When we asked participants what they were surprised by, major themes were:

  • People thought it was more useful than they expected.

    • Many people were surprised by how much they liked the focus on implementing things.

    • Several people were concerned that their ML background was too strong or too weak, and were pleasantly surprised by the extent to which the content was valuable anyway.

  • People were surprised that there wasn’t more content on alignment in the main curriculum. The content is basically all related to understanding and working with ML systems. This focus is because I think that doing alignment research with ML systems basically just requires the same skills as understanding these systems more generally, and so you might as well just study the systems directly and apply this knowledge to alignment projects later (except that I think that emphasizing interpretability throughout is actually a pretty good way of learning to understand the systems better in a way that I expect to be useful for a variety of directions of research). There were a variety of Q&As with alignment researchers and quite a lot of casual discussion about alignment.

Logistics

The bootcamp takes place at Constellation, a shared office space in Berkeley for people working on longtermist projects. People from several longtermist organizations often work from the space, including people from Open Philanthropy, MIRI, Redwood Research, the Alignment Research Center, and more.
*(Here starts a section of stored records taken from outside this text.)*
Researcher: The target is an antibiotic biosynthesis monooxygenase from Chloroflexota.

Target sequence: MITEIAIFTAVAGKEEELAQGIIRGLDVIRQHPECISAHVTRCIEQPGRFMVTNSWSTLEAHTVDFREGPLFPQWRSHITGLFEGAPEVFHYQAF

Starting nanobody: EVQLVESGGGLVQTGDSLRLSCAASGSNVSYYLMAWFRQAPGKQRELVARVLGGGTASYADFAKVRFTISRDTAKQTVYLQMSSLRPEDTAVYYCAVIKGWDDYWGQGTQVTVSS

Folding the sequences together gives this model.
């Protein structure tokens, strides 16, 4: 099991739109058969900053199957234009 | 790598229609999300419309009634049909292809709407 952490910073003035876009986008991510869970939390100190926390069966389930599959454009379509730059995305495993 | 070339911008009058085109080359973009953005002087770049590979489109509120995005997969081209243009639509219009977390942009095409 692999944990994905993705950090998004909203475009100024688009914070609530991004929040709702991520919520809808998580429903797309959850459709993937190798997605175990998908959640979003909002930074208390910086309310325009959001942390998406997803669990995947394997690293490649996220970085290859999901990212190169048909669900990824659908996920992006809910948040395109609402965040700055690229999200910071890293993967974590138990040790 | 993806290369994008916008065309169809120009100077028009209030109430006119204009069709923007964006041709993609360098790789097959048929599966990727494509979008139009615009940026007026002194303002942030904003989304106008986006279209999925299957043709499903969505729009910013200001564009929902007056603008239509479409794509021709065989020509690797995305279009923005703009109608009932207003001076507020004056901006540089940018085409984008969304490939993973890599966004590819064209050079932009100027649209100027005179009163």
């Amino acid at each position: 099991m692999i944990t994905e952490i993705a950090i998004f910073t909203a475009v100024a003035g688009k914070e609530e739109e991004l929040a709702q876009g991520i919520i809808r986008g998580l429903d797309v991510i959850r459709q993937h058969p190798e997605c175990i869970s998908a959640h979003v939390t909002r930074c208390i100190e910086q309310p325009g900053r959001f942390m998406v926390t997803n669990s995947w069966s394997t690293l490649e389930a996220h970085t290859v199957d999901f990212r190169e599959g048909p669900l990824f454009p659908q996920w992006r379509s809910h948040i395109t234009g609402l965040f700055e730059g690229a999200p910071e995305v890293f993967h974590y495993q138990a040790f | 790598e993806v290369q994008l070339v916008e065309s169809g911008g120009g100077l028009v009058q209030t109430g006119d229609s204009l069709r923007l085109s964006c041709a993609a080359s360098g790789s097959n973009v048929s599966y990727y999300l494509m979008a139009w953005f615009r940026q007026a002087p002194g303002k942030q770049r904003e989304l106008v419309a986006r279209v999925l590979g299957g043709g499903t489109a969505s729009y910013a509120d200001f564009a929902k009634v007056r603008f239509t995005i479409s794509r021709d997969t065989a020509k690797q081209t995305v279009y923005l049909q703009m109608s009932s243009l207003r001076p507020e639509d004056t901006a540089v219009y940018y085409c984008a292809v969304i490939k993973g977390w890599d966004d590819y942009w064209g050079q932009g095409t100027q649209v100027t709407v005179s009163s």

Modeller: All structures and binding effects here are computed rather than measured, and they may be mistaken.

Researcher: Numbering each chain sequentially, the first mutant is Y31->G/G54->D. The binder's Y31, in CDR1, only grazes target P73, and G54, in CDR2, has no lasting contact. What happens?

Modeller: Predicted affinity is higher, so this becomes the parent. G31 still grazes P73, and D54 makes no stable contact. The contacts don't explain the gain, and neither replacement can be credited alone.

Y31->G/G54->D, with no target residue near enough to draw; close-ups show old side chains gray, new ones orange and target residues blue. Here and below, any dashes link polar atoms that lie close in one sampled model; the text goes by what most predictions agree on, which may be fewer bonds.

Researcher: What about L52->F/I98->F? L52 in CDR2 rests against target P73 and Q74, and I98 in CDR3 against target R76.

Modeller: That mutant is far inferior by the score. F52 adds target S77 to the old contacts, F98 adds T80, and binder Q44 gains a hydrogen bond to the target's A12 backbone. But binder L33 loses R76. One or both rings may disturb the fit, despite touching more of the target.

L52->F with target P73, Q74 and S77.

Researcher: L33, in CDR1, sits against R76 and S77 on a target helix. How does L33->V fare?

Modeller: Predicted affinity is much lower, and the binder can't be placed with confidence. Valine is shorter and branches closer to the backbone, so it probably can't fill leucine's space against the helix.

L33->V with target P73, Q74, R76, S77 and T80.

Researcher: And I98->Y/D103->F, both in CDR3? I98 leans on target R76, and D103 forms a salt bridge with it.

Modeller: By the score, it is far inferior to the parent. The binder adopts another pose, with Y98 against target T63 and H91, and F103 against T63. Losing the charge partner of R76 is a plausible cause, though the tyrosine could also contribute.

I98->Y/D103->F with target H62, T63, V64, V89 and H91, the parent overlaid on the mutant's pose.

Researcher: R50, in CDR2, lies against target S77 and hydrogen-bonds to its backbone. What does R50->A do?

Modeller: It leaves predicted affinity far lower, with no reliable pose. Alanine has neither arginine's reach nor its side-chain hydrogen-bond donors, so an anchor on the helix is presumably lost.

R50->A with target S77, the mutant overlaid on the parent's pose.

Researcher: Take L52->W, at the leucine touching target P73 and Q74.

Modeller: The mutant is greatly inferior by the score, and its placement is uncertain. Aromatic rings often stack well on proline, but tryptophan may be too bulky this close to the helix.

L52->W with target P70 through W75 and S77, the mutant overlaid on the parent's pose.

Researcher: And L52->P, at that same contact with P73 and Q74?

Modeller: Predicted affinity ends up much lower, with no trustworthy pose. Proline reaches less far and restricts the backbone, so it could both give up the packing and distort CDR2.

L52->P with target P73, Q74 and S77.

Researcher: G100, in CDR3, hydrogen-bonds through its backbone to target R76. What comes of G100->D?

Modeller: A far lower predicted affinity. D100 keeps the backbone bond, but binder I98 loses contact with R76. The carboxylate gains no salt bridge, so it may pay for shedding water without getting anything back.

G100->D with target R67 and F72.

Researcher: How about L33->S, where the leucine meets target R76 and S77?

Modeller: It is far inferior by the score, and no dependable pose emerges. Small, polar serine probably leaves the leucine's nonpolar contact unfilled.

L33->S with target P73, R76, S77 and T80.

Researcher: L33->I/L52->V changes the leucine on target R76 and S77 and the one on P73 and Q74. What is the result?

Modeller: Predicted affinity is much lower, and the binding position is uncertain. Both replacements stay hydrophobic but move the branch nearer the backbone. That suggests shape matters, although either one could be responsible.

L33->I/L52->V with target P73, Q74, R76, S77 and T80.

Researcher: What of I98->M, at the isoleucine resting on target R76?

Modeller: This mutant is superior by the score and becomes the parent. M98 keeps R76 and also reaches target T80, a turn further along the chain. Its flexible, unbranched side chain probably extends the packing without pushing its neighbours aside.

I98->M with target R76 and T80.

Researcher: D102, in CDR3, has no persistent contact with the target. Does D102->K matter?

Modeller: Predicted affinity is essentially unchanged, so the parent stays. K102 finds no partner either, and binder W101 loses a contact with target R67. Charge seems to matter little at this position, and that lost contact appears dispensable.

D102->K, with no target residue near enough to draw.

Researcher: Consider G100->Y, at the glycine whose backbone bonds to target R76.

As a participant, you’d attend semi-regular communal lunches and events at Constellation and have a great opportunity to make friends and connections.

If you join the bootcamp, we’ll pay for travel to Berkeley (for both US and international participants), housing and food.

FAQ (mostly copied from last time)

What if I can’t make these dates? Will there be more bootcamps in future?

Maybe! We encourage you to submit an application even if you can’t make those dates, and it is very much on the table to run future bootcamps like these if there’s an interest and the first one goes well.

How does your curriculum differ from the curriculum other people might have built?

It’s way more focused on learning by implementing small things based on a carefully constructed curriculum, rather than e.g. reading papers or trying to replicate whole papers at once. This difference in focus is mostly because I (Buck) believe that focusing first on these skills makes it much faster to learn, because you get way faster feedback loops. It’s also probably partially due to some of my beliefs about how to do ML research which are slightly unusual among ML people (though many of the ML people I’ve talked to mostly agree with me).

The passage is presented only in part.